**EXERCISE DESCRIPTION**
Report all lines of the data below that hold the word "from".
****************
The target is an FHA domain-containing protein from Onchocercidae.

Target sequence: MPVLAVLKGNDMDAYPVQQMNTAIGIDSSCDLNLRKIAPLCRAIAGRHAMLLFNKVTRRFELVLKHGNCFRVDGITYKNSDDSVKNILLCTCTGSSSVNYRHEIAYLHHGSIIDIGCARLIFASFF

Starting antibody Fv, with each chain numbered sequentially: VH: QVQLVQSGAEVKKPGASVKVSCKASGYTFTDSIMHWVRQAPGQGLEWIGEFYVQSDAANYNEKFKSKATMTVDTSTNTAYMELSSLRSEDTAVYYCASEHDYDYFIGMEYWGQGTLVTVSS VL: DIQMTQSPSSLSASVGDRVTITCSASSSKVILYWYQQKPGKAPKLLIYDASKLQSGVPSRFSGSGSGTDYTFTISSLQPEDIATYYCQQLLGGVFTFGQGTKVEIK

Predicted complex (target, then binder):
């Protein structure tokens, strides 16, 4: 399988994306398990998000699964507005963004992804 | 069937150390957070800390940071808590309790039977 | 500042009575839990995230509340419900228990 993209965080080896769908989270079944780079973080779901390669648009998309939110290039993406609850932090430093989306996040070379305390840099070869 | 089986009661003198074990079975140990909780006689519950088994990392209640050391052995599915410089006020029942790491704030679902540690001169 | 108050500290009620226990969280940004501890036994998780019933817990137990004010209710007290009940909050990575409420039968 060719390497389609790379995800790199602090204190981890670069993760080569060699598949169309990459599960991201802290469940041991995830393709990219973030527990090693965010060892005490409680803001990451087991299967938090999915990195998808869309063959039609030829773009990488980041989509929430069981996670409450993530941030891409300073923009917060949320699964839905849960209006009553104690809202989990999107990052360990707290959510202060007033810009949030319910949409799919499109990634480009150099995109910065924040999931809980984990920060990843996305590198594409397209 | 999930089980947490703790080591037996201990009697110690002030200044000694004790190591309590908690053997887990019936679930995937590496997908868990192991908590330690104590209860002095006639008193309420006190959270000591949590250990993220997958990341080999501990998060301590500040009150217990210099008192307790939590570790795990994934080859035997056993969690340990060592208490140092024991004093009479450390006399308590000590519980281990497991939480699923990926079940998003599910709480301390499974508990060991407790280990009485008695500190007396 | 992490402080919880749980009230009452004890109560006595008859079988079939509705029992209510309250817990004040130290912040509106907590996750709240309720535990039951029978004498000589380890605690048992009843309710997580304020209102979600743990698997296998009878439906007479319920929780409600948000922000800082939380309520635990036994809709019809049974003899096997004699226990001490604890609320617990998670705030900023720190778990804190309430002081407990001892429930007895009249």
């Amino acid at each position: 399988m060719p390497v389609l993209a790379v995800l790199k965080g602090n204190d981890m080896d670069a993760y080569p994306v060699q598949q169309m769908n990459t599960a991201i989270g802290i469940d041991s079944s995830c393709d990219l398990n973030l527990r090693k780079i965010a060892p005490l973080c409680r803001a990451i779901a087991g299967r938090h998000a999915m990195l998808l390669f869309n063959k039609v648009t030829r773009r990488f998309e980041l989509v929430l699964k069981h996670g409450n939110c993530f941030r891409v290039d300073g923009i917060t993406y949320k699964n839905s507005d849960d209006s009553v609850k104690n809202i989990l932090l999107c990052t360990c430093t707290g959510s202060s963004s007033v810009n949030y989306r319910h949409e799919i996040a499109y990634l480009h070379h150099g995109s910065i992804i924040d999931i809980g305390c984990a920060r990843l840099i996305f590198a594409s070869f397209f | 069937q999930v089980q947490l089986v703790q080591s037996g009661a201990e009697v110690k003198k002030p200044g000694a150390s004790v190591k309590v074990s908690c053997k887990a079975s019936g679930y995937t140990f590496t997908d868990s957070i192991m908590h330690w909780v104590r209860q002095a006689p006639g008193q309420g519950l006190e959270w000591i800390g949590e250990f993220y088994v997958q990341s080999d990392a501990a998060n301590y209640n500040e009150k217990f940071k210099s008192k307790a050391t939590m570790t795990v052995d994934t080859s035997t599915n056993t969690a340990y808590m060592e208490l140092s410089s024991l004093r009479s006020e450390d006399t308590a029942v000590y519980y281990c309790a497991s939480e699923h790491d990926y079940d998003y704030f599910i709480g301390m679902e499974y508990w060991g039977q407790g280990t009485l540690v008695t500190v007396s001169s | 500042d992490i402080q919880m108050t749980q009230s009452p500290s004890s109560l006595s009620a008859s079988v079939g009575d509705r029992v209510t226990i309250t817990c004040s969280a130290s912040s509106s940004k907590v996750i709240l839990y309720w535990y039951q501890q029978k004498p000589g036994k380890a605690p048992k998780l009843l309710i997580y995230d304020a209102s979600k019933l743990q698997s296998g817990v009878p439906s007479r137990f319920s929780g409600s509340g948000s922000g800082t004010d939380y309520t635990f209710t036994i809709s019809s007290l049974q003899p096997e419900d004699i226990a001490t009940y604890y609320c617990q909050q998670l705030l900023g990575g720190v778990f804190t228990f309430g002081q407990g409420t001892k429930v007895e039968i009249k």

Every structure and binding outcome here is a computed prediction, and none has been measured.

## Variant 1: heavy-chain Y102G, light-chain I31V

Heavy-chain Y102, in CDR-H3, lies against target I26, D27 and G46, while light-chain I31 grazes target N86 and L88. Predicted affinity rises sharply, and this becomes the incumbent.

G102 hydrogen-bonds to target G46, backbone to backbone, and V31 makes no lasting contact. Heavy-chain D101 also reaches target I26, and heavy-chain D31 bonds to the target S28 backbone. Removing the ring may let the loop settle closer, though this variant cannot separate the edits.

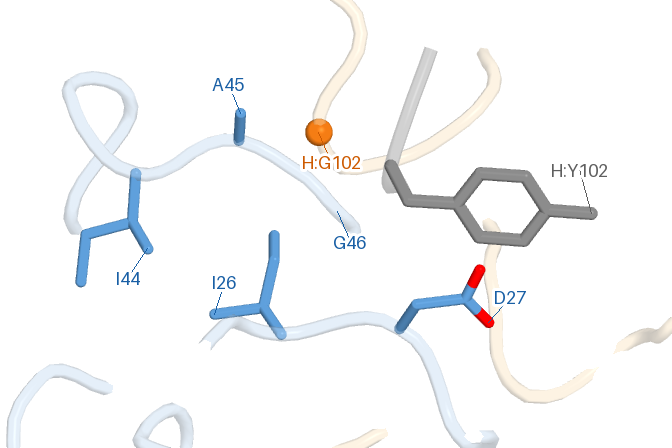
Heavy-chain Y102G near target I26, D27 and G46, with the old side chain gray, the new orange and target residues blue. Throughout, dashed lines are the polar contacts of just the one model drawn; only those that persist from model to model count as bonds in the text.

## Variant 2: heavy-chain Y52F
****************
**RESPONSE TO THE TASK**
The target is an FHA domain-containing protein from Onchocercidae.
Heavy-chain Y102G near target I26, D27 and G46, with the old side chain gray, the new orange and target residues blue. Throughout, dashed lines are the polar contacts of just the one model drawn; only those that persist from model to model count as bonds in the text.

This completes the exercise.